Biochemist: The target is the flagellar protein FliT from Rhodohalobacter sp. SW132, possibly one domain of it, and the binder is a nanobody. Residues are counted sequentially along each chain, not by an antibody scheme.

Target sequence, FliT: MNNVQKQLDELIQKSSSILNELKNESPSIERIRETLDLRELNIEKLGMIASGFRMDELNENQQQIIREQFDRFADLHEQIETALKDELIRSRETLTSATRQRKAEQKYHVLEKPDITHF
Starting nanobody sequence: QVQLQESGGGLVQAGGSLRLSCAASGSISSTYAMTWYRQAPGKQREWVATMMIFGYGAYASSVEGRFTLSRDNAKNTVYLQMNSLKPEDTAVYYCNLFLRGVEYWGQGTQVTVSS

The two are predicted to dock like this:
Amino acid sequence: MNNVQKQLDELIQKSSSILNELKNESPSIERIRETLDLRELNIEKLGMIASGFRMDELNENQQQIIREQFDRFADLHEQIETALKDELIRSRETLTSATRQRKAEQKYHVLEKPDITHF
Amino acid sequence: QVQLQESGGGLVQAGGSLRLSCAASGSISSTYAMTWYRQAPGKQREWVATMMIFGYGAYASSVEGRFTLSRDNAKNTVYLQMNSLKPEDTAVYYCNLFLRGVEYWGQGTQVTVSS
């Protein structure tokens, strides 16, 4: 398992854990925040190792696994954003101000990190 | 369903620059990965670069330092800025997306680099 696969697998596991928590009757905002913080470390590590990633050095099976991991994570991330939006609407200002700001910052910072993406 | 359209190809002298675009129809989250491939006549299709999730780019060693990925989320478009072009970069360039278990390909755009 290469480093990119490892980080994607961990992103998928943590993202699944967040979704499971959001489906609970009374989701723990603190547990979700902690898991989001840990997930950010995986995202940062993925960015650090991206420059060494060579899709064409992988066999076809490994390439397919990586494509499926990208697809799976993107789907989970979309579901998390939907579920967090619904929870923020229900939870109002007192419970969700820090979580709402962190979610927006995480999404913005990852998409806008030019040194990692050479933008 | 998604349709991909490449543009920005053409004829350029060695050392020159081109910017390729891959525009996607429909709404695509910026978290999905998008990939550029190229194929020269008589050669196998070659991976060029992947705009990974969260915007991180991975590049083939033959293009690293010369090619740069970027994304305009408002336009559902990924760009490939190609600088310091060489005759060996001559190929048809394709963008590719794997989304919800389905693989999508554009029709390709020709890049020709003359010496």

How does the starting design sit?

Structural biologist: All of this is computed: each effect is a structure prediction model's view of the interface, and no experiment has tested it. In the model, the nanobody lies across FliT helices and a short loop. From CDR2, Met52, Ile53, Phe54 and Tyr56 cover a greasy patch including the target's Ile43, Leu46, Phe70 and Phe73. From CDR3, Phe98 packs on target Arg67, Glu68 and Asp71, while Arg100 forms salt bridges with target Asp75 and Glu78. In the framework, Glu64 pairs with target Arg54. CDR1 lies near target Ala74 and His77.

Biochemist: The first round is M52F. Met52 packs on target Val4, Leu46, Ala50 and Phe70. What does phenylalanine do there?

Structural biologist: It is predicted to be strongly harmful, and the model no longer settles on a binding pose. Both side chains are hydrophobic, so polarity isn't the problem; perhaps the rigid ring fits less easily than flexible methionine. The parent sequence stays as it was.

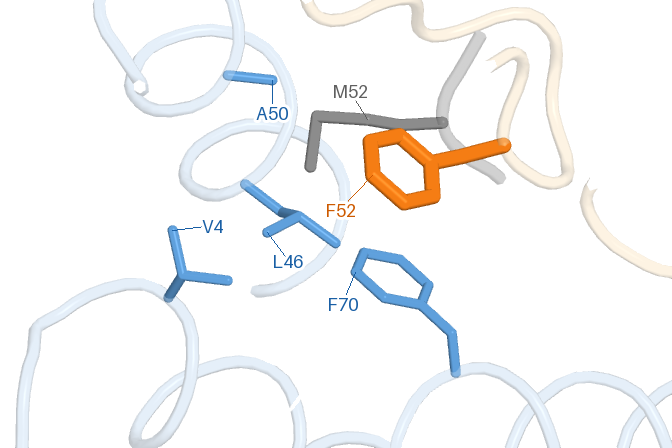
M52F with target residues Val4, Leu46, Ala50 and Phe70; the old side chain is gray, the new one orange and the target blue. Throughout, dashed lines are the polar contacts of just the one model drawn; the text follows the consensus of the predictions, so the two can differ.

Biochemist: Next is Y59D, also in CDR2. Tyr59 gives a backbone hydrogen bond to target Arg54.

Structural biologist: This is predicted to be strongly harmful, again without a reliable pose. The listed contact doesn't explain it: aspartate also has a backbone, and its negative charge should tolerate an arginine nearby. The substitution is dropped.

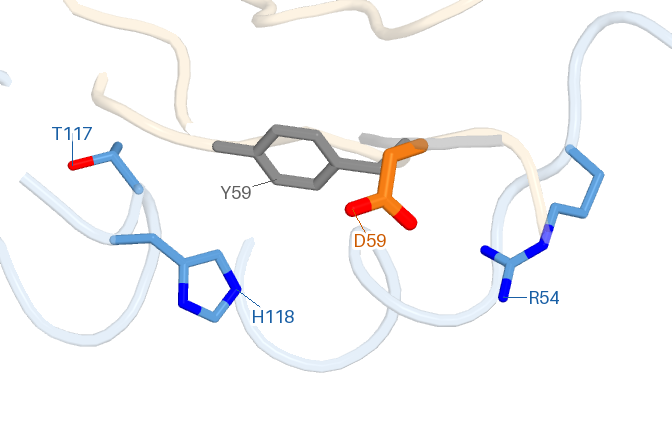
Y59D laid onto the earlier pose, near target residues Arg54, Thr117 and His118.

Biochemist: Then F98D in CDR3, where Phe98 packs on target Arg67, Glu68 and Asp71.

────

Assignment:
Your answer must be an exact copy of the records above, with every picture left out.

Result:
Biochemist: The target is the flagellar protein FliT from Rhodohalobacter sp. SW132, possibly one domain of it, and the binder is a nanobody. Residues are counted sequentially along each chain, not by an antibody scheme.

Target sequence, FliT: MNNVQKQLDELIQKSSSILNELKNESPSIERIRETLDLRELNIEKLGMIASGFRMDELNENQQQIIREQFDRFADLHEQIETALKDELIRSRETLTSATRQRKAEQKYHVLEKPDITHF
Starting nanobody sequence: QVQLQESGGGLVQAGGSLRLSCAASGSISSTYAMTWYRQAPGKQREWVATMMIFGYGAYASSVEGRFTLSRDNAKNTVYLQMNSLKPEDTAVYYCNLFLRGVEYWGQGTQVTVSS

The two are predicted to dock like this:
Amino acid sequence: MNNVQKQLDELIQKSSSILNELKNESPSIERIRETLDLRELNIEKLGMIASGFRMDELNENQQQIIREQFDRFADLHEQIETALKDELIRSRETLTSATRQRKAEQKYHVLEKPDITHF
Amino acid sequence: QVQLQESGGGLVQAGGSLRLSCAASGSISSTYAMTWYRQAPGKQREWVATMMIFGYGAYASSVEGRFTLSRDNAKNTVYLQMNSLKPEDTAVYYCNLFLRGVEYWGQGTQVTVSS
């Protein structure tokens, strides 16, 4: 398992854990925040190792696994954003101000990190 | 369903620059990965670069330092800025997306680099 696969697998596991928590009757905002913080470390590590990633050095099976991991994570991330939006609407200002700001910052910072993406 | 359209190809002298675009129809989250491939006549299709999730780019060693990925989320478009072009970069360039278990390909755009 290469480093990119490892980080994607961990992103998928943590993202699944967040979704499971959001489906609970009374989701723990603190547990979700902690898991989001840990997930950010995986995202940062993925960015650090991206420059060494060579899709064409992988066999076809490994390439397919990586494509499926990208697809799976993107789907989970979309579901998390939907579920967090619904929870923020229900939870109002007192419970969700820090979580709402962190979610927006995480999404913005990852998409806008030019040194990692050479933008 | 998604349709991909490449543009920005053409004829350029060695050392020159081109910017390729891959525009996607429909709404695509910026978290999905998008990939550029190229194929020269008589050669196998070659991976060029992947705009990974969260915007991180991975590049083939033959293009690293010369090619740069970027994304305009408002336009559902990924760009490939190609600088310091060489005759060996001559190929048809394709963008590719794997989304919800389905693989999508554009029709390709020709890049020709003359010496």

How does the starting design sit?

Structural biologist: All of this is computed: each effect is a structure prediction model's view of the interface, and no experiment has tested it. In the model, the nanobody lies across FliT helices and a short loop. From CDR2, Met52, Ile53, Phe54 and Tyr56 cover a greasy patch including the target's Ile43, Leu46, Phe70 and Phe73. From CDR3, Phe98 packs on target Arg67, Glu68 and Asp71, while Arg100 forms salt bridges with target Asp75 and Glu78. In the framework, Glu64 pairs with target Arg54. CDR1 lies near target Ala74 and His77.

Biochemist: The first round is M52F. Met52 packs on target Val4, Leu46, Ala50 and Phe70. What does phenylalanine do there?

Structural biologist: It is predicted to be strongly harmful, and the model no longer settles on a binding pose. Both side chains are hydrophobic, so polarity isn't the problem; perhaps the rigid ring fits less easily than flexible methionine. The parent sequence stays as it was.

M52F with target residues Val4, Leu46, Ala50 and Phe70; the old side chain is gray, the new one orange and the target blue. Throughout, dashed lines are the polar contacts of just the one model drawn; the text follows the consensus of the predictions, so the two can differ.

Biochemist: Next is Y59D, also in CDR2. Tyr59 gives a backbone hydrogen bond to target Arg54.

Structural biologist: This is predicted to be strongly harmful, again without a reliable pose. The listed contact doesn't explain it: aspartate also has a backbone, and its negative charge should tolerate an arginine nearby. The substitution is dropped.

Y59D laid onto the earlier pose, near target residues Arg54, Thr117 and His118.

Biochemist: Then F98D in CDR3, where Phe98 packs on target Arg67, Glu68 and Asp71.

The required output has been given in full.